DATA TO USE Start Marker
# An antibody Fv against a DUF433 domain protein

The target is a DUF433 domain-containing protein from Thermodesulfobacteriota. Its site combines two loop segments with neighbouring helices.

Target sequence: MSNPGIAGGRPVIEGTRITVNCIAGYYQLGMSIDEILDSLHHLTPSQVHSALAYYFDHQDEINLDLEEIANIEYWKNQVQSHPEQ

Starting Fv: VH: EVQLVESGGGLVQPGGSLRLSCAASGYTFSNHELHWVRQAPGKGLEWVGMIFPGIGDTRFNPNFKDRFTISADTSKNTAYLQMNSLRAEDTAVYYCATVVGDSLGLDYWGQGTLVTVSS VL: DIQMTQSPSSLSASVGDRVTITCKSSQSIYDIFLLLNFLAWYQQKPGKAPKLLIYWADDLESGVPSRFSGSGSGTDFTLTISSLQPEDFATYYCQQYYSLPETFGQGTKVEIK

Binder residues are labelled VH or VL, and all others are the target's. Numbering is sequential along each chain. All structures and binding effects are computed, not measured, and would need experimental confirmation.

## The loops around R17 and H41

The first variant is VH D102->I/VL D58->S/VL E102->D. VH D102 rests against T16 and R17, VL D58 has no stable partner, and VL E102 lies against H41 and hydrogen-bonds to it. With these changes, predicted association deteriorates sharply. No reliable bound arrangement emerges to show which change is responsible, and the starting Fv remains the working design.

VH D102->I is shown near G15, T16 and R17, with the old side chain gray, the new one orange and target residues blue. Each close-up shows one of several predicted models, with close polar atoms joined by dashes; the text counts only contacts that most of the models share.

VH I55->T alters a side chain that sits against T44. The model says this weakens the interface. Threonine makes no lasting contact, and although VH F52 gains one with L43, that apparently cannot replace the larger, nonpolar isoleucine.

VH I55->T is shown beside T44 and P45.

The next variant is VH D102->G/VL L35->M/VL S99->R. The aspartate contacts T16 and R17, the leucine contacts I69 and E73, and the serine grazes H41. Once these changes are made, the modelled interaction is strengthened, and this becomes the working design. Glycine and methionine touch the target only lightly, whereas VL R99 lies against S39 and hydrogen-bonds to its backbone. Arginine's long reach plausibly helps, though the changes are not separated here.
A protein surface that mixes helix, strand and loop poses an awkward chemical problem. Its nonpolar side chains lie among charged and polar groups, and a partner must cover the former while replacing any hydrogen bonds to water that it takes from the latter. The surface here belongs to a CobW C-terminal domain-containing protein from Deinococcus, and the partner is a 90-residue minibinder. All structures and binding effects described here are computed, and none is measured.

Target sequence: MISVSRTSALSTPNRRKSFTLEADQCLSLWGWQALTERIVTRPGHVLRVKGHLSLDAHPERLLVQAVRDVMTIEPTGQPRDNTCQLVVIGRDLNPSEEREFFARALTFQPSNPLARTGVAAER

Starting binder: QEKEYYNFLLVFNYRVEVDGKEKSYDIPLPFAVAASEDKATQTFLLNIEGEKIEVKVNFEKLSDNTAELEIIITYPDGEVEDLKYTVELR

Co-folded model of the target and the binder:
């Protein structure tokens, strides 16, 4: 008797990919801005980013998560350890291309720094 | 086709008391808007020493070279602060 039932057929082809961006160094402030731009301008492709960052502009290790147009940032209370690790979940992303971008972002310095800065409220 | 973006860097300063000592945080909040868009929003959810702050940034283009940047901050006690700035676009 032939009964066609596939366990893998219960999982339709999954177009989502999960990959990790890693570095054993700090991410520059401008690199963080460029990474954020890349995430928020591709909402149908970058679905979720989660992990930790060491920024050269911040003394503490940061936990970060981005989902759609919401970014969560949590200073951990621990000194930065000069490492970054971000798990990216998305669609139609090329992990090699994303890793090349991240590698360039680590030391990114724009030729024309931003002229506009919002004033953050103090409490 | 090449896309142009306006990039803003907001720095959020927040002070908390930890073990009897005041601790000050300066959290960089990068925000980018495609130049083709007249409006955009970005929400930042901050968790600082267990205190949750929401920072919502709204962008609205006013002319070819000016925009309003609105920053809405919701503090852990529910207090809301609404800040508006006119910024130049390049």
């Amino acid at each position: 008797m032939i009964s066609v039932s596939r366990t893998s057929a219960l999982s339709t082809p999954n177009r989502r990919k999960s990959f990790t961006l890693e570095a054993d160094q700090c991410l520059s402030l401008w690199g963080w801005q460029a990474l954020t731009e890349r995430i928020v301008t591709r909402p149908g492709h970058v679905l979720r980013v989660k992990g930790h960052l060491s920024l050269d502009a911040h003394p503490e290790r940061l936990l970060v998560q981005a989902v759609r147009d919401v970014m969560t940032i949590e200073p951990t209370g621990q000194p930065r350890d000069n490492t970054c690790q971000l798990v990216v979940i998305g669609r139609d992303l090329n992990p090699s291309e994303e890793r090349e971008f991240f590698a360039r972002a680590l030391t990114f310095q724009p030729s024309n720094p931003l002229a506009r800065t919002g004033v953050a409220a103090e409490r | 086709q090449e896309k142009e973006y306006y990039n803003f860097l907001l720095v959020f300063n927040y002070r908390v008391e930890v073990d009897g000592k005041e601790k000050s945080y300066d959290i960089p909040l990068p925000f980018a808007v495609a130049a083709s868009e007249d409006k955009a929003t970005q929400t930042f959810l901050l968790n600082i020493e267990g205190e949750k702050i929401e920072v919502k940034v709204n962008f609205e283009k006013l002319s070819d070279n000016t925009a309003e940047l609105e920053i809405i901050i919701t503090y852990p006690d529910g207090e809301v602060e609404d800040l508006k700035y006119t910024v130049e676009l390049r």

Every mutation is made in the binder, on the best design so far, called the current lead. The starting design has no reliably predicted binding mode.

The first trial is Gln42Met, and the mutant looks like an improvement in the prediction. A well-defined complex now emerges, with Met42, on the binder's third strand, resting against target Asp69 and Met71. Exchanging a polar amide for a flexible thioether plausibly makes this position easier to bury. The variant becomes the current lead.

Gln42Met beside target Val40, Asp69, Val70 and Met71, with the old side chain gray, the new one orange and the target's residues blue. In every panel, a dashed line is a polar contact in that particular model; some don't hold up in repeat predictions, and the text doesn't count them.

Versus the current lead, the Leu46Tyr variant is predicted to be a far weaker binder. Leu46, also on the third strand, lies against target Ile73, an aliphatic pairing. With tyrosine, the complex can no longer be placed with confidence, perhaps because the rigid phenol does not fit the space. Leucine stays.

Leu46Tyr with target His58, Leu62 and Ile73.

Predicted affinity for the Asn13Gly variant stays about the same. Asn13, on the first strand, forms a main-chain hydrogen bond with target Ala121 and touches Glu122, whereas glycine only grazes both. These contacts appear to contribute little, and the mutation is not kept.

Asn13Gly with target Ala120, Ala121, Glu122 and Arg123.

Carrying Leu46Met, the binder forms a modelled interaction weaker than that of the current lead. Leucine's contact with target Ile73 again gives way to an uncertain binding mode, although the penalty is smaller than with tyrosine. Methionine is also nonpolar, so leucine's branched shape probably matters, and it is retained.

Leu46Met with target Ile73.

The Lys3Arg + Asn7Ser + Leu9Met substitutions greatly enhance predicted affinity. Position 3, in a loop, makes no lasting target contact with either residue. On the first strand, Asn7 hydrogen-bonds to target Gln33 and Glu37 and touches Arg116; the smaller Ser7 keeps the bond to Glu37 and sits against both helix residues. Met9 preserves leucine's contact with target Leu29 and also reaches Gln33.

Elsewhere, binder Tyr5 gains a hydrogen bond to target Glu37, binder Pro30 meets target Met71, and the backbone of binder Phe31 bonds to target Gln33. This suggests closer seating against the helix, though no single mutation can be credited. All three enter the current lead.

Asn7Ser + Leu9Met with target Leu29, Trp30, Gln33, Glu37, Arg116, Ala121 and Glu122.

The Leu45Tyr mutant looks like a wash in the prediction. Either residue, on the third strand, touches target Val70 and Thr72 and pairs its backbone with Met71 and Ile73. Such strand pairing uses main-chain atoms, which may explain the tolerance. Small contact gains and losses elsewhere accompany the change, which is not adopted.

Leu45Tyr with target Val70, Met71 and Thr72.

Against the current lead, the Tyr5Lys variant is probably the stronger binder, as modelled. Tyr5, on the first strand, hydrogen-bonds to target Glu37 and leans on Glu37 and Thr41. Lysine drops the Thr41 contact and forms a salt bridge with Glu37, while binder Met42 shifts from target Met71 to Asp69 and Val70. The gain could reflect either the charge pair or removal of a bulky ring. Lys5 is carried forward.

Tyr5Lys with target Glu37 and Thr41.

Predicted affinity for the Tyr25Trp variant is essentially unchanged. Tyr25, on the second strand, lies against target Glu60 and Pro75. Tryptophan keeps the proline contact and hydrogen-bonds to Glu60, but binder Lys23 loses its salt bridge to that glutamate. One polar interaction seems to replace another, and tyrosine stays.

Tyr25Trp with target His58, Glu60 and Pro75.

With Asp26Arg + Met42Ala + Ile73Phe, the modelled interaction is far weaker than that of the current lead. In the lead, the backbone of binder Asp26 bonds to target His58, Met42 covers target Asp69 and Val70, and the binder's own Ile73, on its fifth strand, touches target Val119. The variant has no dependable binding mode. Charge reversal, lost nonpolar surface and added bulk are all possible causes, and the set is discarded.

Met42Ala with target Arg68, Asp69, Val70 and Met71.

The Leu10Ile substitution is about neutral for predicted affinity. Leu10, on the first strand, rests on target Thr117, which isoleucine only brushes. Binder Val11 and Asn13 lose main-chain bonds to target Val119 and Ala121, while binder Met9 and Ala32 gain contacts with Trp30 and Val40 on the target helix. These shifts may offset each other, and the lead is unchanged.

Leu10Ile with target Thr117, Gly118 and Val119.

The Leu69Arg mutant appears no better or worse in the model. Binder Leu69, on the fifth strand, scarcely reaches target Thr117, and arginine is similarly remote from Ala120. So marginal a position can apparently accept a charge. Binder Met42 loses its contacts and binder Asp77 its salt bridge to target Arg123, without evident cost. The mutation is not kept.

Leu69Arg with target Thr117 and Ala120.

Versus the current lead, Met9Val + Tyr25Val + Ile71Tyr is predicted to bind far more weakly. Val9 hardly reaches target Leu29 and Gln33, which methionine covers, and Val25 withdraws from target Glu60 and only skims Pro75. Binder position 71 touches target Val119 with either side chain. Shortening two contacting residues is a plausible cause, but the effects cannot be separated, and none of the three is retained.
DATA TO USE End Marker
Scan the data, and report each line that uses the word "beside".

VH I55->T is shown beside T44 and P45.
Gln42Met beside target Val40, Asp69, Val70 and Met71, with the old side chain gray, the new one orange and the target's residues blue. In every panel, a dashed line is a polar contact in that particular model; some don't hold up in repeat predictions, and the text doesn't count them.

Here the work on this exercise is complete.